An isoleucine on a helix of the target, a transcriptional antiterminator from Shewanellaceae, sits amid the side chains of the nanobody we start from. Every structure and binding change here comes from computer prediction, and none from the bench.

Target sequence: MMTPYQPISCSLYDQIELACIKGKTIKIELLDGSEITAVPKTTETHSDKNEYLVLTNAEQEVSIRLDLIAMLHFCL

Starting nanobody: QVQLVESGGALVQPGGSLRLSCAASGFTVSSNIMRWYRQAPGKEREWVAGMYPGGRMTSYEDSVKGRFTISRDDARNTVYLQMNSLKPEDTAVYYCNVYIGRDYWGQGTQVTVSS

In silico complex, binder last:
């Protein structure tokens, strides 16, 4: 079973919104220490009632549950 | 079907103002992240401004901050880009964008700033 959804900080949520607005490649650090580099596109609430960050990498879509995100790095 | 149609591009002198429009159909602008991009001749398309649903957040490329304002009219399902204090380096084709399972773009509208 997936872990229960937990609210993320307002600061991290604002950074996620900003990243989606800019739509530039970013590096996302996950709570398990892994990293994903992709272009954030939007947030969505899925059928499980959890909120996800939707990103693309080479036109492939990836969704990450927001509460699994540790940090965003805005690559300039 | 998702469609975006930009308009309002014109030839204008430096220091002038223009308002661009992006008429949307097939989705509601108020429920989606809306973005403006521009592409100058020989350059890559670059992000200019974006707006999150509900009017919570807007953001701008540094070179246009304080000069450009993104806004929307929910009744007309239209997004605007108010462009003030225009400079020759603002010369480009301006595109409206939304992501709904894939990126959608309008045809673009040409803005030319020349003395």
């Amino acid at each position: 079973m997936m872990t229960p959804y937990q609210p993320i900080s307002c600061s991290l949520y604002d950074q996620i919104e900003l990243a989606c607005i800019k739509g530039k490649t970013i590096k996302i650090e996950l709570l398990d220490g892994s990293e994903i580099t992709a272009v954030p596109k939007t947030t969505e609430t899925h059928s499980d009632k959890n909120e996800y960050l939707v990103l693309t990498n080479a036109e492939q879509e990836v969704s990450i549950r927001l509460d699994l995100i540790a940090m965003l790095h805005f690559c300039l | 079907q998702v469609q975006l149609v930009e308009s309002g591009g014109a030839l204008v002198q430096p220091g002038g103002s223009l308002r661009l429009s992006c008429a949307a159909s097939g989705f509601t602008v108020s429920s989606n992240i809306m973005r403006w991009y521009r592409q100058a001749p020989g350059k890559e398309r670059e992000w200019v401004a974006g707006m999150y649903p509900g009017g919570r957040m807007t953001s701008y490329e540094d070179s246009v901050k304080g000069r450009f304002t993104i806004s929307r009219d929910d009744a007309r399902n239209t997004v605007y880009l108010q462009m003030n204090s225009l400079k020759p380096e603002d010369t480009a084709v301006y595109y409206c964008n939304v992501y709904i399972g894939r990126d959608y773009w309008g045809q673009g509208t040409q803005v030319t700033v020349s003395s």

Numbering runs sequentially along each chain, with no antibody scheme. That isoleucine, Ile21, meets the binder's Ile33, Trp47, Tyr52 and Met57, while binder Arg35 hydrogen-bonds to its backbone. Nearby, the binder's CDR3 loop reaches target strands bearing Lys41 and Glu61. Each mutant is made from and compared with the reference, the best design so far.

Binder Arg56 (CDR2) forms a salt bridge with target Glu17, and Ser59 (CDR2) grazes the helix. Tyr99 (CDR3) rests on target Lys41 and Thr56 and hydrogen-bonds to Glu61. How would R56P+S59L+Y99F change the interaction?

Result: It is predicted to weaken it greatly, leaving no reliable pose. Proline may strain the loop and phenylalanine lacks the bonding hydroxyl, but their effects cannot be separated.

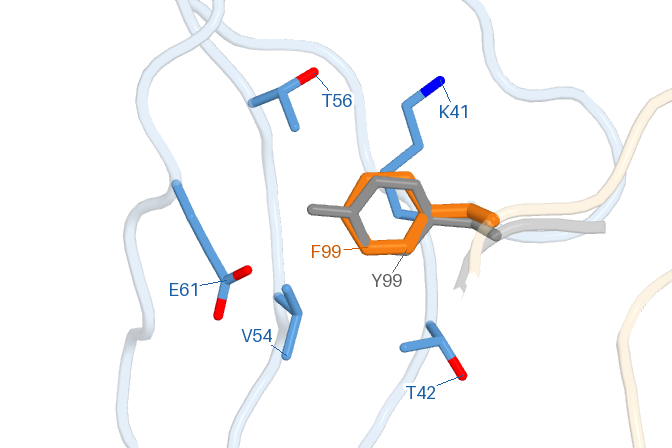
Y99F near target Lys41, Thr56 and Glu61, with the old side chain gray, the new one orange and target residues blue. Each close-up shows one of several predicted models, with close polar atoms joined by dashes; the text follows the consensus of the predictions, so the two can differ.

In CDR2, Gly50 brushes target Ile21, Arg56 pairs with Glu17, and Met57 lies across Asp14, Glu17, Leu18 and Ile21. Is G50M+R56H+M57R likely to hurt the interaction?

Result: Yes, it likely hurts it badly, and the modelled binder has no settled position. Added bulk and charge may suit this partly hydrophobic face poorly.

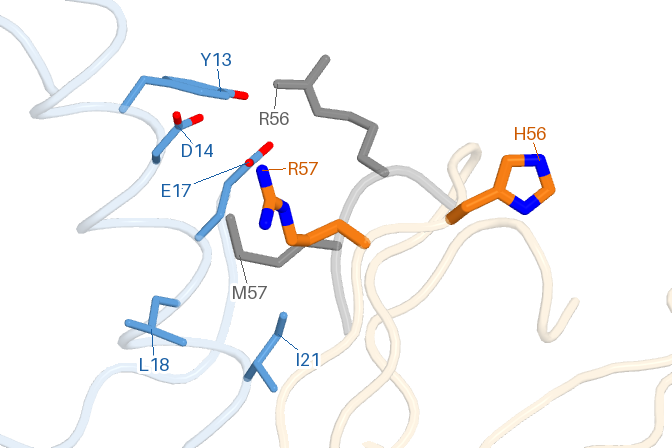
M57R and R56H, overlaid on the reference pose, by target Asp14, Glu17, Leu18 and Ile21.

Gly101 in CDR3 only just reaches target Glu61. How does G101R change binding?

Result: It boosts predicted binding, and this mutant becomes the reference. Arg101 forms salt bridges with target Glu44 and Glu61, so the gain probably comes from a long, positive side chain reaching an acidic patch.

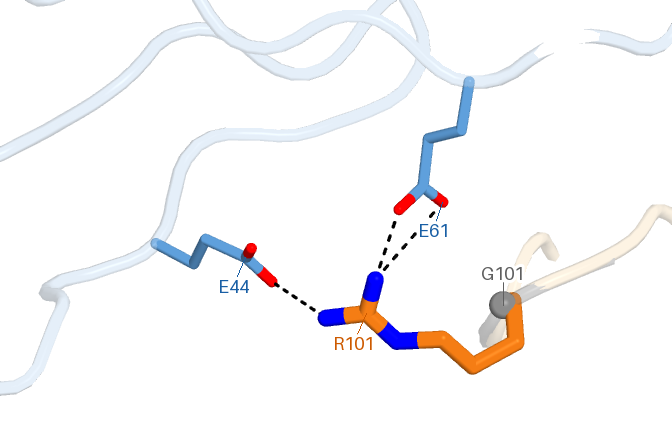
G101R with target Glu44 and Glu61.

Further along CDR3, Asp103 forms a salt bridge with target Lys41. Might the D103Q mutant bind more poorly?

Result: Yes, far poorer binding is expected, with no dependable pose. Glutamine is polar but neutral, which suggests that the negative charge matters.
==============================
◆ **WHAT YOU HAVE TO DO**
Reproduce exactly the lines above from the one with "In CDR2, Gly50" through the last line of the data, keeping both ends and dropping the pictures.

◆ **YOUR SOLUTION**
In CDR2, Gly50 brushes target Ile21, Arg56 pairs with Glu17, and Met57 lies across Asp14, Glu17, Leu18 and Ile21. Is G50M+R56H+M57R likely to hurt the interaction?

Result: Yes, it likely hurts it badly, and the modelled binder has no settled position. Added bulk and charge may suit this partly hydrophobic face poorly.

M57R and R56H, overlaid on the reference pose, by target Asp14, Glu17, Leu18 and Ile21.

Gly101 in CDR3 only just reaches target Glu61. How does G101R change binding?

Result: It boosts predicted binding, and this mutant becomes the reference. Arg101 forms salt bridges with target Glu44 and Glu61, so the gain probably comes from a long, positive side chain reaching an acidic patch.

G101R with target Glu44 and Glu61.

Further along CDR3, Asp103 forms a salt bridge with target Lys41. Might the D103Q mutant bind more poorly?

Result: Yes, far poorer binding is expected, with no dependable pose. Glutamine is polar but neutral, which suggests that the negative charge matters.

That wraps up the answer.